By December 2005, Zee Telugu had only achieved a 1.24% weekday and 1.86% weekend market share in Andhra Pradesh. As a result, it re-launched in order to shift the target market from a mass market to a segmented market of young professionals.
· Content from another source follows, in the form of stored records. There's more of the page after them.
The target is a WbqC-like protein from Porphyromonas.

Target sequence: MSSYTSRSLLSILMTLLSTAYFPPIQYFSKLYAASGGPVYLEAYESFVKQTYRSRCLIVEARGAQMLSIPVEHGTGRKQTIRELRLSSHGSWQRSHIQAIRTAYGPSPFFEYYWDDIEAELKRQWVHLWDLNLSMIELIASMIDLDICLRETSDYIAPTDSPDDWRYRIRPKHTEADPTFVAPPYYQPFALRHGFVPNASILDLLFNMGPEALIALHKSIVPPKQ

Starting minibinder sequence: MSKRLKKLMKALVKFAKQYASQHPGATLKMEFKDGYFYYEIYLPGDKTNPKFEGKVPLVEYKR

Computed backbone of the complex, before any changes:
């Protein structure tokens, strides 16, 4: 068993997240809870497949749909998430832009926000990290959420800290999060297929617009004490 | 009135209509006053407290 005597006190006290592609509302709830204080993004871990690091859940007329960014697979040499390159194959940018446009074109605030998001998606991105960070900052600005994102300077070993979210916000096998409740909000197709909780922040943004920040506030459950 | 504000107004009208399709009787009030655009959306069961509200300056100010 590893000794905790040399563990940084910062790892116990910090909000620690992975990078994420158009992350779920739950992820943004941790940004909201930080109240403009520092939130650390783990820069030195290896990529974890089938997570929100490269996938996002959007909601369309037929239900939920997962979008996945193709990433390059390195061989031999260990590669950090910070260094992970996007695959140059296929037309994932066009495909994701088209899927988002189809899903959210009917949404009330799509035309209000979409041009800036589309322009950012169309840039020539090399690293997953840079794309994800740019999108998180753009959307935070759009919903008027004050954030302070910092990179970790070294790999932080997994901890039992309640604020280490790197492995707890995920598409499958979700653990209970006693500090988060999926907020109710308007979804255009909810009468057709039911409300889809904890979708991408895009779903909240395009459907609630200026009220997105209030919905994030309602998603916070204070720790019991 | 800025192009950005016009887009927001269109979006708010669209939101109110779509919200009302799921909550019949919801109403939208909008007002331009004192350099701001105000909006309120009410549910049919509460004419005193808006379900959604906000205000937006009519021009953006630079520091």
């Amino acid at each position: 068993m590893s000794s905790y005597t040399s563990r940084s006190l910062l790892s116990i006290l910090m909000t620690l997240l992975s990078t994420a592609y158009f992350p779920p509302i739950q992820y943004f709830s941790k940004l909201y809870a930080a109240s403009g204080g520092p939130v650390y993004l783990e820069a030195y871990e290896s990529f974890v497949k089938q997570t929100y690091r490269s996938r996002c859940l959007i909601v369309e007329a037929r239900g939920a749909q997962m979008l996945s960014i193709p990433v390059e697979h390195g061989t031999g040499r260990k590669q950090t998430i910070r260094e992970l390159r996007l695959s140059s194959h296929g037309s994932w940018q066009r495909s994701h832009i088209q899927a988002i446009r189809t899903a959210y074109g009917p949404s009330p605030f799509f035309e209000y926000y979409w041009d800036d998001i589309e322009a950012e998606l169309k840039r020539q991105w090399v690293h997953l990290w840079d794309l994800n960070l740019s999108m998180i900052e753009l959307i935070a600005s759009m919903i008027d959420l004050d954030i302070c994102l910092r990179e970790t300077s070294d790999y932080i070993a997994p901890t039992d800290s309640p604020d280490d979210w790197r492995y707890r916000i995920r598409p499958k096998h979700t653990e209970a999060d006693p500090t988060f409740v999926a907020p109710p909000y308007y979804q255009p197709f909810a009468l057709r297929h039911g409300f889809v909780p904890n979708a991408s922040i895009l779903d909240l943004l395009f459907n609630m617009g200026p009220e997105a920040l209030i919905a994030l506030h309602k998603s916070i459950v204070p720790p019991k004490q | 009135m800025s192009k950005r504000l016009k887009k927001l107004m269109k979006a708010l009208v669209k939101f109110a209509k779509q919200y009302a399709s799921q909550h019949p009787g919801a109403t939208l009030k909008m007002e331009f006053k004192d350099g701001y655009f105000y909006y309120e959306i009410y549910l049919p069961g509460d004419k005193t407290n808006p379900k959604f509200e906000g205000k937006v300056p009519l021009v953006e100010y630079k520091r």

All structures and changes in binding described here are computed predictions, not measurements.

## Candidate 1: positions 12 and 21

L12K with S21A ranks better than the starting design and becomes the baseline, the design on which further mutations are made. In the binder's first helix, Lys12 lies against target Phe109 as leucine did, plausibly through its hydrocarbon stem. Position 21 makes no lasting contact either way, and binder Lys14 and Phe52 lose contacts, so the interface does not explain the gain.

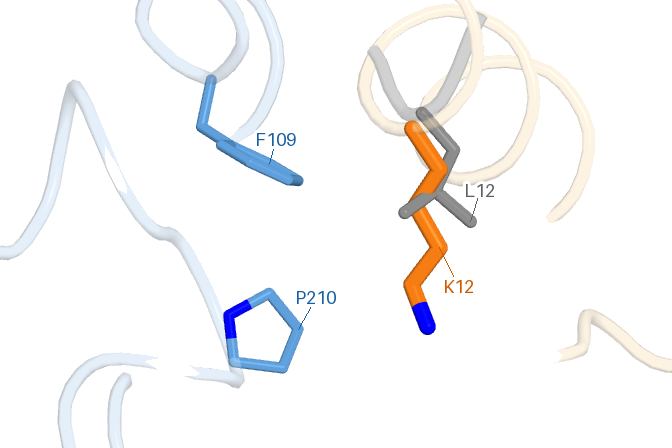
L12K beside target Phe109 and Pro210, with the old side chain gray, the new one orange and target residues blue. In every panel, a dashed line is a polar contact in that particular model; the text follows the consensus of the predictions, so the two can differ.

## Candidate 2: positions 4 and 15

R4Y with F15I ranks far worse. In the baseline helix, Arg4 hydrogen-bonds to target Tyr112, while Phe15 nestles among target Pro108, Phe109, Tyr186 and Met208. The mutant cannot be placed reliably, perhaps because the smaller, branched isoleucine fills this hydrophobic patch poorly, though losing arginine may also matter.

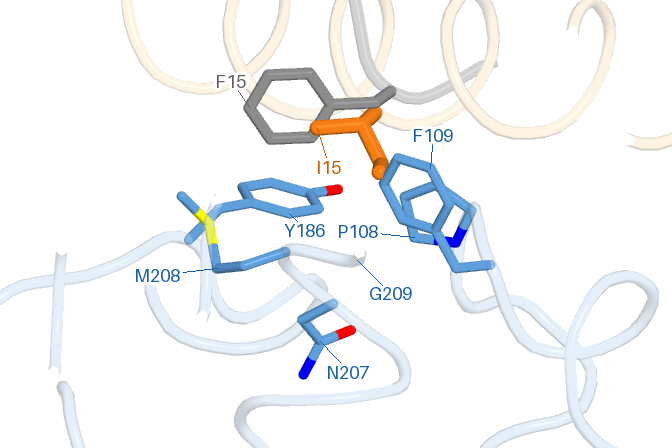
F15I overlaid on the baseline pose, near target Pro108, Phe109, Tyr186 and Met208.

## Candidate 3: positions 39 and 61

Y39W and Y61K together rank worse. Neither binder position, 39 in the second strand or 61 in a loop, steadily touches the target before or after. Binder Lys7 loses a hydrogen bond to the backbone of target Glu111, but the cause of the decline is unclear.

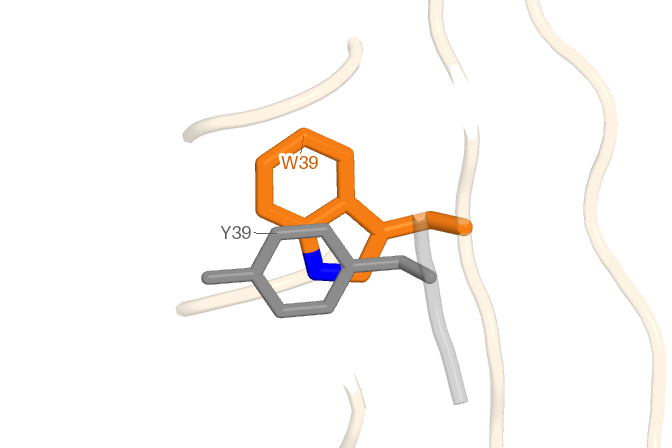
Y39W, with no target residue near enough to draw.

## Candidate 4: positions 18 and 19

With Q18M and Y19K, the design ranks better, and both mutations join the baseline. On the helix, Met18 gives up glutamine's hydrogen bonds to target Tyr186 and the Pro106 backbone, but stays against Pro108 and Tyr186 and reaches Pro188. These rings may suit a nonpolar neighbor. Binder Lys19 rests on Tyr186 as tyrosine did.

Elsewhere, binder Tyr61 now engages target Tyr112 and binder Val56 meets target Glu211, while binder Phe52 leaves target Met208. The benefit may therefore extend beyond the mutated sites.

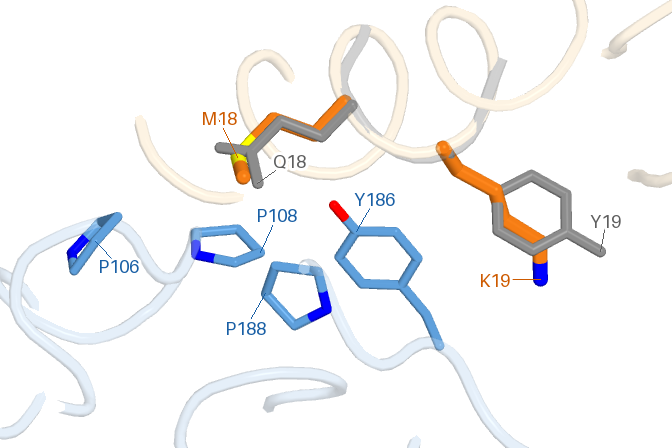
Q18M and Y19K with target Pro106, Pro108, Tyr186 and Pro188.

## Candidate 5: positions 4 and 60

In late 2006, Zee Telugu began work on Sa Re Ga Ma Pa, a Telugu-language singing competition scheduled to run for 35 episodes. Zee Telugu announced plans to launch Little Champs, a version of the show aimed at viewers ages 6–13, hosted by N. C. Karunya.

== Reception ==

| Week | Year | BARC Viewership |  | Ref. |
| Mega Cities | Rank |
| Week 23 | 2021 | 280.29 | 5 |  |
| Week 25 | 2021 | 295.83 | 5 |  |
| Week 13 | 2023 | 267.21 | 5 |  |
| Week 16 | 2023 | 289.06 | 5 |  |
| Week 17 | 2023 | 284.44 | 4 |  |
| Week 22 | 2023 | 278.77 | 5 |  |
| Week 26 | 2023 | 283.38 | 5 |  |
| Week 30 | 2023 | 300.34 | 5 |  |
| Week 3 | 2024 | 289.02 | 5 |  |
| Week 26 | 2025 | 300.2 | 5 |  |
| Week 42 | 2025 | 276.45 | 5 |  |
| Week 44 | 2025 | 277.44 | 5 |  |
| Week 45 | 2025 | 288.74 | 5 |  |
| Week 47 | 2025 | 286.44 | 4 |  |
| Week 48 | 2025 | 282.48 | 5 |  |
| Week 49 | 2025 | 298.64 | 4 |  |
| Week 50 | 2025 | 275.88 | 5 |  |
| Week 51 | 2025 | 286.81 | 4 |  |
| Week 52 | 2025 | 283.75 | 5 |  |
| Week 4 | 2026 | 269.17 | 5 |  |
| Week 5 | 2026 | 258.52 | 5 |  |
| Week 10 | 2026 | 267.07 | 5 |  |
| Week 11 | 2026 | 274.23 | 5 |  |
| Week 12 | 2026 | 274.5 | 5 |  |
| Week 18 | 2026 | 259.29 | 4 |  |
| Week 19 | 2026 | 258.74 | 5 |  |
| Week 20 | 2026 | 270.52 | 4 |  |
| Week 22 | 2026 | 269.96 | 4 |  |
| Week 23 | 2026 | 258.46 | 4 |  |
| Week 24 | 2026 | 267.72 | 4 |  |

== Sister channel ==
=== Zee Cinemalu ===
Zee Cinemalu is an Indian Telugu movies pay television channel offers Telugu language movies. It launched on 4 September 2016 and it is the sister channel of Zee Telugu. The channel is owned by Zee Entertainment Enterprises.